Input records:
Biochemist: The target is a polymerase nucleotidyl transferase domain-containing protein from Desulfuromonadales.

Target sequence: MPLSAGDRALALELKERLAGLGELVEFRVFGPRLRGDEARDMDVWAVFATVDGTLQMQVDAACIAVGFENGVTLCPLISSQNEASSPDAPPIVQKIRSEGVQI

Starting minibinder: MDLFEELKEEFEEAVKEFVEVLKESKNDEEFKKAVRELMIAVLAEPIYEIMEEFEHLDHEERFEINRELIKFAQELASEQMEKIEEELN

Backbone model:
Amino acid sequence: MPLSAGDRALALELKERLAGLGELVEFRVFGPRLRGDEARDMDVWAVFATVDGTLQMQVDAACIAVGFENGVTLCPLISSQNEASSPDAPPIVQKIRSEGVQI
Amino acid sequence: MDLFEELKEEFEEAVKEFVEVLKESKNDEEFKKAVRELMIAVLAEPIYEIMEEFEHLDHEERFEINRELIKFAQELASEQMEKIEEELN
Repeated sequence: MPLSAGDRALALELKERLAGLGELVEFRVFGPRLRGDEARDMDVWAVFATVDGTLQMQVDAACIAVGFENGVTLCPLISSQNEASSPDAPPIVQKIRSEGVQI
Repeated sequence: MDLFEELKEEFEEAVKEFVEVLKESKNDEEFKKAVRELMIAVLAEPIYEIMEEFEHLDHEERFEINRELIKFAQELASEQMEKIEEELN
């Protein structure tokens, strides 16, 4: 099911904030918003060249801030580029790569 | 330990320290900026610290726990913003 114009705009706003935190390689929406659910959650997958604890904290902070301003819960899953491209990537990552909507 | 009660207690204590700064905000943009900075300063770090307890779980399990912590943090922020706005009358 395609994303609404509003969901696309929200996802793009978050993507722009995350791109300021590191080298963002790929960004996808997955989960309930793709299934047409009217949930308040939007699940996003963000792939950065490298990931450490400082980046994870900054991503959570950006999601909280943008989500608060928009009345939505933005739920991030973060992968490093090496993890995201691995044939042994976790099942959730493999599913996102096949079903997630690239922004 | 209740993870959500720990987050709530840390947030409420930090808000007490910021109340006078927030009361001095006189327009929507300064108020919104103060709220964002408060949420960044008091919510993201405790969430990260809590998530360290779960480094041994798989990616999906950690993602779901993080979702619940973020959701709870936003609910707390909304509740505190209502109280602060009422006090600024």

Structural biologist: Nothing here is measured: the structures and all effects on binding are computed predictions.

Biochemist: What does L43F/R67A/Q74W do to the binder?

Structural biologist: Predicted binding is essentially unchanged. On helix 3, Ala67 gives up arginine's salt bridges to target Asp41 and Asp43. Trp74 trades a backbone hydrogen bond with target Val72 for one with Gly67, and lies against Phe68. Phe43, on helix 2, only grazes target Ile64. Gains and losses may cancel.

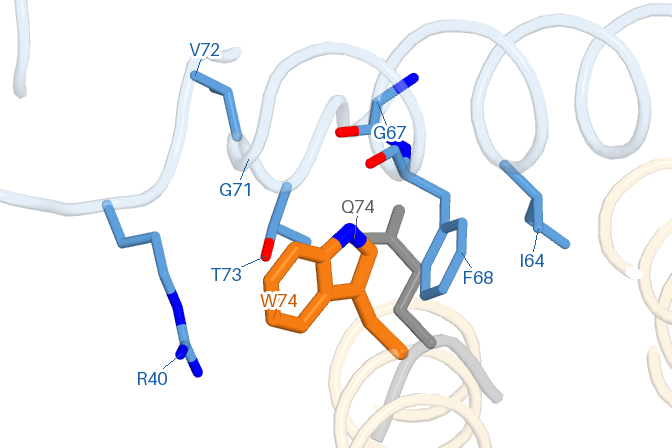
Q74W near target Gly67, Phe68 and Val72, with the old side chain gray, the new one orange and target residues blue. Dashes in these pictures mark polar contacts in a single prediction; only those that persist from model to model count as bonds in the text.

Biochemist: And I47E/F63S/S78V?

Aim of the task: Return the material above in exact form. Pictures stay out.

Answer box:
Biochemist: The target is a polymerase nucleotidyl transferase domain-containing protein from Desulfuromonadales.

Target sequence: MPLSAGDRALALELKERLAGLGELVEFRVFGPRLRGDEARDMDVWAVFATVDGTLQMQVDAACIAVGFENGVTLCPLISSQNEASSPDAPPIVQKIRSEGVQI

Starting minibinder: MDLFEELKEEFEEAVKEFVEVLKESKNDEEFKKAVRELMIAVLAEPIYEIMEEFEHLDHEERFEINRELIKFAQELASEQMEKIEEELN

Backbone model:
Amino acid sequence: MPLSAGDRALALELKERLAGLGELVEFRVFGPRLRGDEARDMDVWAVFATVDGTLQMQVDAACIAVGFENGVTLCPLISSQNEASSPDAPPIVQKIRSEGVQI
Amino acid sequence: MDLFEELKEEFEEAVKEFVEVLKESKNDEEFKKAVRELMIAVLAEPIYEIMEEFEHLDHEERFEINRELIKFAQELASEQMEKIEEELN
Repeated sequence: MPLSAGDRALALELKERLAGLGELVEFRVFGPRLRGDEARDMDVWAVFATVDGTLQMQVDAACIAVGFENGVTLCPLISSQNEASSPDAPPIVQKIRSEGVQI
Repeated sequence: MDLFEELKEEFEEAVKEFVEVLKESKNDEEFKKAVRELMIAVLAEPIYEIMEEFEHLDHEERFEINRELIKFAQELASEQMEKIEEELN
């Protein structure tokens, strides 16, 4: 099911904030918003060249801030580029790569 | 330990320290900026610290726990913003 114009705009706003935190390689929406659910959650997958604890904290902070301003819960899953491209990537990552909507 | 009660207690204590700064905000943009900075300063770090307890779980399990912590943090922020706005009358 395609994303609404509003969901696309929200996802793009978050993507722009995350791109300021590191080298963002790929960004996808997955989960309930793709299934047409009217949930308040939007699940996003963000792939950065490298990931450490400082980046994870900054991503959570950006999601909280943008989500608060928009009345939505933005739920991030973060992968490093090496993890995201691995044939042994976790099942959730493999599913996102096949079903997630690239922004 | 209740993870959500720990987050709530840390947030409420930090808000007490910021109340006078927030009361001095006189327009929507300064108020919104103060709220964002408060949420960044008091919510993201405790969430990260809590998530360290779960480094041994798989990616999906950690993602779901993080979702619940973020959701709870936003609910707390909304509740505190209502109280602060009422006090600024």

Structural biologist: Nothing here is measured: the structures and all effects on binding are computed predictions.

Biochemist: What does L43F/R67A/Q74W do to the binder?

Structural biologist: Predicted binding is essentially unchanged. On helix 3, Ala67 gives up arginine's salt bridges to target Asp41 and Asp43. Trp74 trades a backbone hydrogen bond with target Val72 for one with Gly67, and lies against Phe68. Phe43, on helix 2, only grazes target Ile64. Gains and losses may cancel.

Q74W near target Gly67, Phe68 and Val72, with the old side chain gray, the new one orange and target residues blue. Dashes in these pictures mark polar contacts in a single prediction; only those that persist from model to model count as bonds in the text.

Biochemist: And I47E/F63S/S78V?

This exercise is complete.